PROVIDED DATA =
-*-*-

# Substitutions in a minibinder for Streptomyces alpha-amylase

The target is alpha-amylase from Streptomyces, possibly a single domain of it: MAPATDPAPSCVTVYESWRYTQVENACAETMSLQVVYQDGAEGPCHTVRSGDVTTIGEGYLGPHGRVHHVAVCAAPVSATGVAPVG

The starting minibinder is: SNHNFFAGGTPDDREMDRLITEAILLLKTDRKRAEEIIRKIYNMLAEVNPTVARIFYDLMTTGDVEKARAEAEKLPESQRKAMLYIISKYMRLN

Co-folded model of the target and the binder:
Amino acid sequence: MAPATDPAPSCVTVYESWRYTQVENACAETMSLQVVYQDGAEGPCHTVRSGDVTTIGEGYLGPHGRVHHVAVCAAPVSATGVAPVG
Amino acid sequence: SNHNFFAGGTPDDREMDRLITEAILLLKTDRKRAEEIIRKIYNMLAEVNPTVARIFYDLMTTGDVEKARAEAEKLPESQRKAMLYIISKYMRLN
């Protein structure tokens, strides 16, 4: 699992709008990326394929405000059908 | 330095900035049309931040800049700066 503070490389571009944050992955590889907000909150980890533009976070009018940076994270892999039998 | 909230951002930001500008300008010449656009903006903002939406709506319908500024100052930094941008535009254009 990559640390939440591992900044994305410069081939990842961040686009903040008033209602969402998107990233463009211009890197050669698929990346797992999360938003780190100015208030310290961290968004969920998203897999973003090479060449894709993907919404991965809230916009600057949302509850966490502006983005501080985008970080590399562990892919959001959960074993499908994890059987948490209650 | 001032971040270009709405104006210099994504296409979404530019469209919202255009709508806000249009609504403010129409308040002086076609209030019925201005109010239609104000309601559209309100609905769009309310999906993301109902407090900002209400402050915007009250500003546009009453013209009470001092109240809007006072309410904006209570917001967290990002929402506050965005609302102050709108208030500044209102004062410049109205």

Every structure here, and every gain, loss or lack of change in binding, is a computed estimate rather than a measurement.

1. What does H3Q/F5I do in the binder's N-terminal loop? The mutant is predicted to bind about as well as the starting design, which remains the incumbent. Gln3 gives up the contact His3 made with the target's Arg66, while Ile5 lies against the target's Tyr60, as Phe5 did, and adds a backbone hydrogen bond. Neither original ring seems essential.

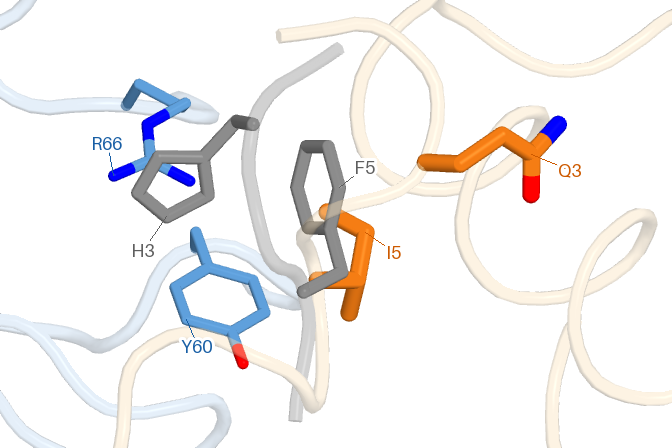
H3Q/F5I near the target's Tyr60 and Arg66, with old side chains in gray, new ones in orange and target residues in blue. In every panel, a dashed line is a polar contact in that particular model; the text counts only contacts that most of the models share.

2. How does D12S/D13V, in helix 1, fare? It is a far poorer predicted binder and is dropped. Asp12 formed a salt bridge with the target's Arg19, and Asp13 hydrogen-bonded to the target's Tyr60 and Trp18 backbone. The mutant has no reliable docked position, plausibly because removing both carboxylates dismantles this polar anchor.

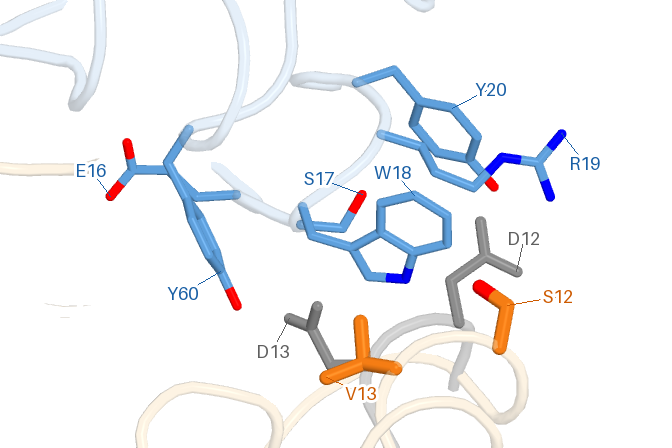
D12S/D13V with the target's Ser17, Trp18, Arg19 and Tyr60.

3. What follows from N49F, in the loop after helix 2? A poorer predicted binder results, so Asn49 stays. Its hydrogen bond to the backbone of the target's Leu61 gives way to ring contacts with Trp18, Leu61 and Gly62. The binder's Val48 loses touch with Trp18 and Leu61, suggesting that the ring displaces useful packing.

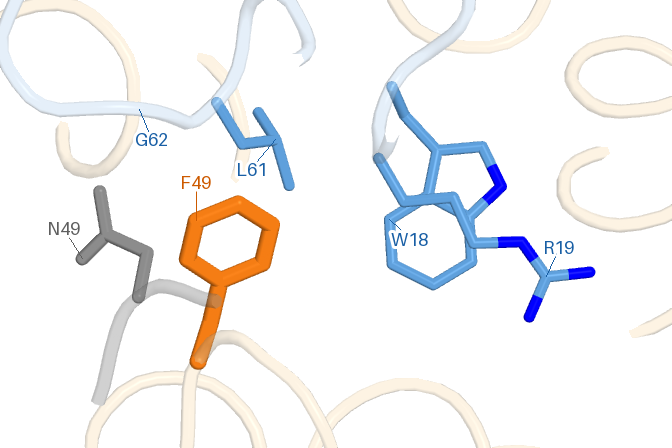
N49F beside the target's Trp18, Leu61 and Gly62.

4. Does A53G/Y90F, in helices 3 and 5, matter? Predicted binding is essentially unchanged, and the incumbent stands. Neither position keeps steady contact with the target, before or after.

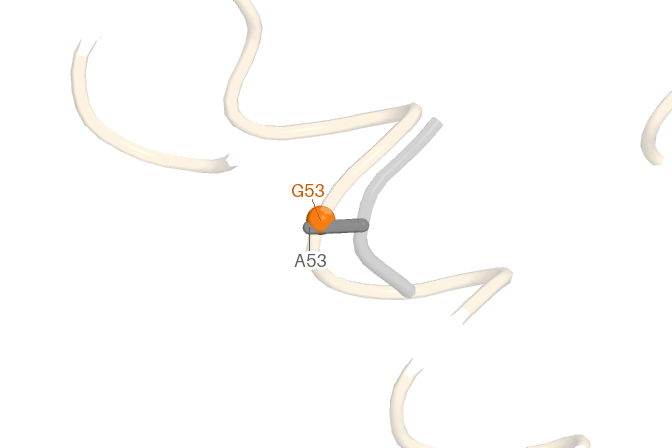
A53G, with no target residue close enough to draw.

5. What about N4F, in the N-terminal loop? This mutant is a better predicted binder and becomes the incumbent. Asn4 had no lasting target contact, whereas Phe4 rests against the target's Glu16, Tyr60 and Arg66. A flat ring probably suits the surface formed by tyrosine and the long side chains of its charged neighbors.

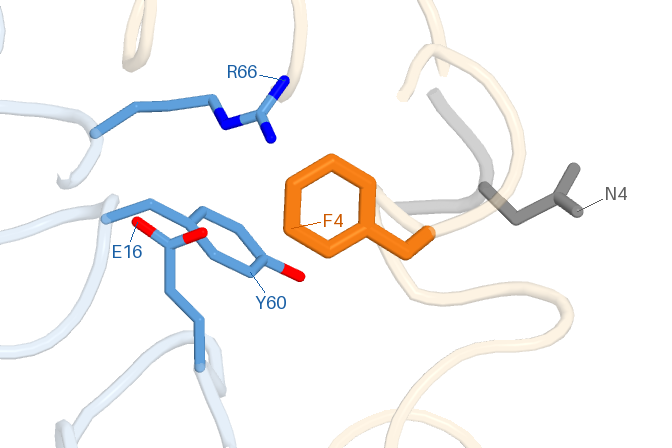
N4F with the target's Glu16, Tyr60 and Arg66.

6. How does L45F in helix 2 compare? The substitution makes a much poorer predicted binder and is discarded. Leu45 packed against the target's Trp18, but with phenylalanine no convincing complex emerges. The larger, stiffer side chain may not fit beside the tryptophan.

-*-*-

Copy the full listing above exactly, apart from the pictures.

REPLY TO THE EXERCISE =
# Substitutions in a minibinder for Streptomyces alpha-amylase

The target is alpha-amylase from Streptomyces, possibly a single domain of it: MAPATDPAPSCVTVYESWRYTQVENACAETMSLQVVYQDGAEGPCHTVRSGDVTTIGEGYLGPHGRVHHVAVCAAPVSATGVAPVG

The starting minibinder is: SNHNFFAGGTPDDREMDRLITEAILLLKTDRKRAEEIIRKIYNMLAEVNPTVARIFYDLMTTGDVEKARAEAEKLPESQRKAMLYIISKYMRLN

Co-folded model of the target and the binder:
Amino acid sequence: MAPATDPAPSCVTVYESWRYTQVENACAETMSLQVVYQDGAEGPCHTVRSGDVTTIGEGYLGPHGRVHHVAVCAAPVSATGVAPVG
Amino acid sequence: SNHNFFAGGTPDDREMDRLITEAILLLKTDRKRAEEIIRKIYNMLAEVNPTVARIFYDLMTTGDVEKARAEAEKLPESQRKAMLYIISKYMRLN
């Protein structure tokens, strides 16, 4: 699992709008990326394929405000059908 | 330095900035049309931040800049700066 503070490389571009944050992955590889907000909150980890533009976070009018940076994270892999039998 | 909230951002930001500008300008010449656009903006903002939406709506319908500024100052930094941008535009254009 990559640390939440591992900044994305410069081939990842961040686009903040008033209602969402998107990233463009211009890197050669698929990346797992999360938003780190100015208030310290961290968004969920998203897999973003090479060449894709993907919404991965809230916009600057949302509850966490502006983005501080985008970080590399562990892919959001959960074993499908994890059987948490209650 | 001032971040270009709405104006210099994504296409979404530019469209919202255009709508806000249009609504403010129409308040002086076609209030019925201005109010239609104000309601559209309100609905769009309310999906993301109902407090900002209400402050915007009250500003546009009453013209009470001092109240809007006072309410904006209570917001967290990002929402506050965005609302102050709108208030500044209102004062410049109205």

Every structure here, and every gain, loss or lack of change in binding, is a computed estimate rather than a measurement.

1. What does H3Q/F5I do in the binder's N-terminal loop? The mutant is predicted to bind about as well as the starting design, which remains the incumbent. Gln3 gives up the contact His3 made with the target's Arg66, while Ile5 lies against the target's Tyr60, as Phe5 did, and adds a backbone hydrogen bond. Neither original ring seems essential.

H3Q/F5I near the target's Tyr60 and Arg66, with old side chains in gray, new ones in orange and target residues in blue. In every panel, a dashed line is a polar contact in that particular model; the text counts only contacts that most of the models share.

2. How does D12S/D13V, in helix 1, fare? It is a far poorer predicted binder and is dropped. Asp12 formed a salt bridge with the target's Arg19, and Asp13 hydrogen-bonded to the target's Tyr60 and Trp18 backbone. The mutant has no reliable docked position, plausibly because removing both carboxylates dismantles this polar anchor.

D12S/D13V with the target's Ser17, Trp18, Arg19 and Tyr60.

3. What follows from N49F, in the loop after helix 2? A poorer predicted binder results, so Asn49 stays. Its hydrogen bond to the backbone of the target's Leu61 gives way to ring contacts with Trp18, Leu61 and Gly62. The binder's Val48 loses touch with Trp18 and Leu61, suggesting that the ring displaces useful packing.

N49F beside the target's Trp18, Leu61 and Gly62.

4. Does A53G/Y90F, in helices 3 and 5, matter? Predicted binding is essentially unchanged, and the incumbent stands. Neither position keeps steady contact with the target, before or after.

A53G, with no target residue close enough to draw.

5. What about N4F, in the N-terminal loop? This mutant is a better predicted binder and becomes the incumbent. Asn4 had no lasting target contact, whereas Phe4 rests against the target's Glu16, Tyr60 and Arg66. A flat ring probably suits the surface formed by tyrosine and the long side chains of its charged neighbors.

N4F with the target's Glu16, Tyr60 and Arg66.

6. How does L45F in helix 2 compare? The substitution makes a much poorer predicted binder and is discarded. Leu45 packed against the target's Trp18, but with phenylalanine no convincing complex emerges. The larger, stiffer side chain may not fit beside the tryptophan.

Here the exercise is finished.